Allen Feaster is the parent of a child who committed suicide while incarcerated in California youth prison. At 15, Allen Feaster’s son, Durrell, was convicted for theft and receiving stolen property and was sent to youth prison. Three years later, in January 2004, Durrell and his roommate were found hanging by bed-sheets in their cell, side by side.
Allen Feaster is still looking for answers.
FEASTER (on tape)
I don’t KNOW what happened to my son. All I know is what has been told to me. But for me to agree with that, no I don’t.
SARA
Feaster says he was given a toxicology report that showed his son had traces of the anti-depressant Prozac in his bloodstream when he died. The DJJ is required to notify a parent or guardian before giving psychiatric drugs to wards.
FEASTER (on tape)
I was never told that my son was given any anti-depressant drugs.
SARA
Feaster says his son did have a diagnosed mental illness – Attention Deficit Hyperactivity Disorder – but that he was being improperly medicated for that. Now Feaster is suing the institution in federal court for wrongful death and for violating his son’s civil rights.
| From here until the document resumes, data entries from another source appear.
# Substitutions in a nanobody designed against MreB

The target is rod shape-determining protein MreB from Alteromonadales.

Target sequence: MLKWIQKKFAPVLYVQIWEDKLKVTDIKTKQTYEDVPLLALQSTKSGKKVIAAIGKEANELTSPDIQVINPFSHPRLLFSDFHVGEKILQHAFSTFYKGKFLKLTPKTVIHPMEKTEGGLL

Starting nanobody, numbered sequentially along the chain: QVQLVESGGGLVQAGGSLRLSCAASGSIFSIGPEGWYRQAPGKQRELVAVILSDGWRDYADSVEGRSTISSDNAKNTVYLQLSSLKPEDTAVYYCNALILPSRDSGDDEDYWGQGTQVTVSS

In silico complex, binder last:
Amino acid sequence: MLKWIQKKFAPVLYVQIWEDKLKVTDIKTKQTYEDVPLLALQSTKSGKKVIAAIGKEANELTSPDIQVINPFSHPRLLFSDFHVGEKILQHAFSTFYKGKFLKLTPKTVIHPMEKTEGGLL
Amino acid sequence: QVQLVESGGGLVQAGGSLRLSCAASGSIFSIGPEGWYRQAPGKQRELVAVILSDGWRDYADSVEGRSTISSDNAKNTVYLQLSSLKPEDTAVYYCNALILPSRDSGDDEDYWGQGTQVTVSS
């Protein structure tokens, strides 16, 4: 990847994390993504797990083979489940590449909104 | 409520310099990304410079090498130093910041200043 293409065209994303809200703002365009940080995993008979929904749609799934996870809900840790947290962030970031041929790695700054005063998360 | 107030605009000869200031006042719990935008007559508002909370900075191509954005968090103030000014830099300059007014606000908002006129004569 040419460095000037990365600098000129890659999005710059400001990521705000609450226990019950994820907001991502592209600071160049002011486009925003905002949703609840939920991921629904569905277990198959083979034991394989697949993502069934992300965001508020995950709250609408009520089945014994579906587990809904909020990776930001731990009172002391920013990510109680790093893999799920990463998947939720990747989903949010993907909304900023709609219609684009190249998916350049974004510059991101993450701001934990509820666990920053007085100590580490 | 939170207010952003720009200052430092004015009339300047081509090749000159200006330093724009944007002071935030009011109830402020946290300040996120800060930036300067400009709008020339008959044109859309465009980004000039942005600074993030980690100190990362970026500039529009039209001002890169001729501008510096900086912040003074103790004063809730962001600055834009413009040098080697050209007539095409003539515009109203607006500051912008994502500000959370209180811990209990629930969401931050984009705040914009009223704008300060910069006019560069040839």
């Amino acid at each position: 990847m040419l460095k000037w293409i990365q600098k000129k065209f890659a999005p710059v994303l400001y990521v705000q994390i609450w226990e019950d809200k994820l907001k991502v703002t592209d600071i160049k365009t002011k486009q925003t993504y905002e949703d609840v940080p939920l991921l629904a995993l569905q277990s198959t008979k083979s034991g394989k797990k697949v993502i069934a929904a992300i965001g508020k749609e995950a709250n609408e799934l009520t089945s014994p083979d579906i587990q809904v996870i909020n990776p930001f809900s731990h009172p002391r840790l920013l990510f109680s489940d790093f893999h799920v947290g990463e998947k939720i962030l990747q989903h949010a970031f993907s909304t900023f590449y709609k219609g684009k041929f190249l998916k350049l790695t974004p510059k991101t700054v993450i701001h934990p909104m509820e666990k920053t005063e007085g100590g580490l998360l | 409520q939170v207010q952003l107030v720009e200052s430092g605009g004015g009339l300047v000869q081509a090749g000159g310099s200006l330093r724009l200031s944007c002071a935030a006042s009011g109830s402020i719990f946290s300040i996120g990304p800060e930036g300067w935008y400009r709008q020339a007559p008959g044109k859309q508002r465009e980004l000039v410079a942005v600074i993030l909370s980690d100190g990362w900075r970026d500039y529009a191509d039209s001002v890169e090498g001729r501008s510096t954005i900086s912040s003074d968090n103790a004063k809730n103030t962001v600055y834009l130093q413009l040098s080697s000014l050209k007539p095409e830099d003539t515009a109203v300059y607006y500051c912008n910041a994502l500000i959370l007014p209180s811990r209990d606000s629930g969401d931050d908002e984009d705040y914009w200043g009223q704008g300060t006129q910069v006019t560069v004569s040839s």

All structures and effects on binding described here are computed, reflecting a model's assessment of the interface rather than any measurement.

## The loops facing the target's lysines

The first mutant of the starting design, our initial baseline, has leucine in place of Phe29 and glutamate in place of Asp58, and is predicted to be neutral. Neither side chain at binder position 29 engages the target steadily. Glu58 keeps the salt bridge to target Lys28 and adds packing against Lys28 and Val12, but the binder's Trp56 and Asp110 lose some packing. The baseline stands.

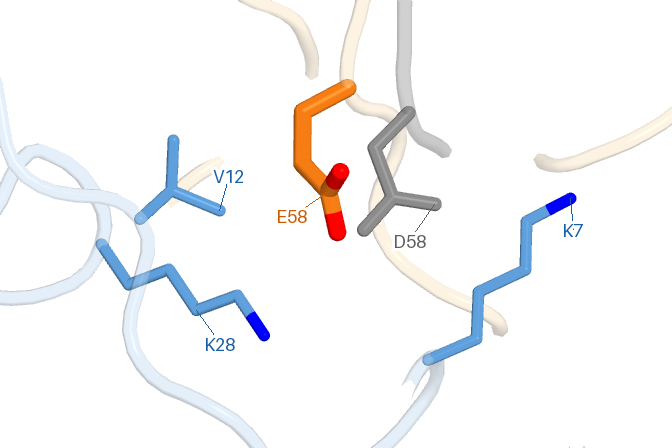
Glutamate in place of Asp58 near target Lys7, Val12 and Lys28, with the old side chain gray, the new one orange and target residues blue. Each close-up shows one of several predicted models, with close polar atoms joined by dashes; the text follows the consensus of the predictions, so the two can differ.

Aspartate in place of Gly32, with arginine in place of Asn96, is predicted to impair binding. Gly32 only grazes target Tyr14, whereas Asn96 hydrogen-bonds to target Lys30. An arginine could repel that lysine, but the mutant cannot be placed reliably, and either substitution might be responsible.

Sara Ludeman is an information officer for the California Division of Juvenile Justice. She will not discuss Feaster’s claims directly, but she describes the suicides as horrible tragedies, for the families, and for the DJJ staff.
LUDEMAN (on tape)
We still feel a responsibility, but I don’t know that we can be held accountable.
SARA
As to Allen Feaster’s other claim, Sarah Ludeman says that the Department of Juvenile Justice does have policies about administering psychiatric drugs.
LUDEMAN (on tape)
Certainly there are consent forms any time um a psychotic or antidepressant medication is given to an individual. We are in contact with the family any time any medication is given a youth.
SARA
A review of the coroner’s report confirms Durrell Feaster did have Prozac in his bloodstream when he died. Allen Feaster maintains he was never contacted about it.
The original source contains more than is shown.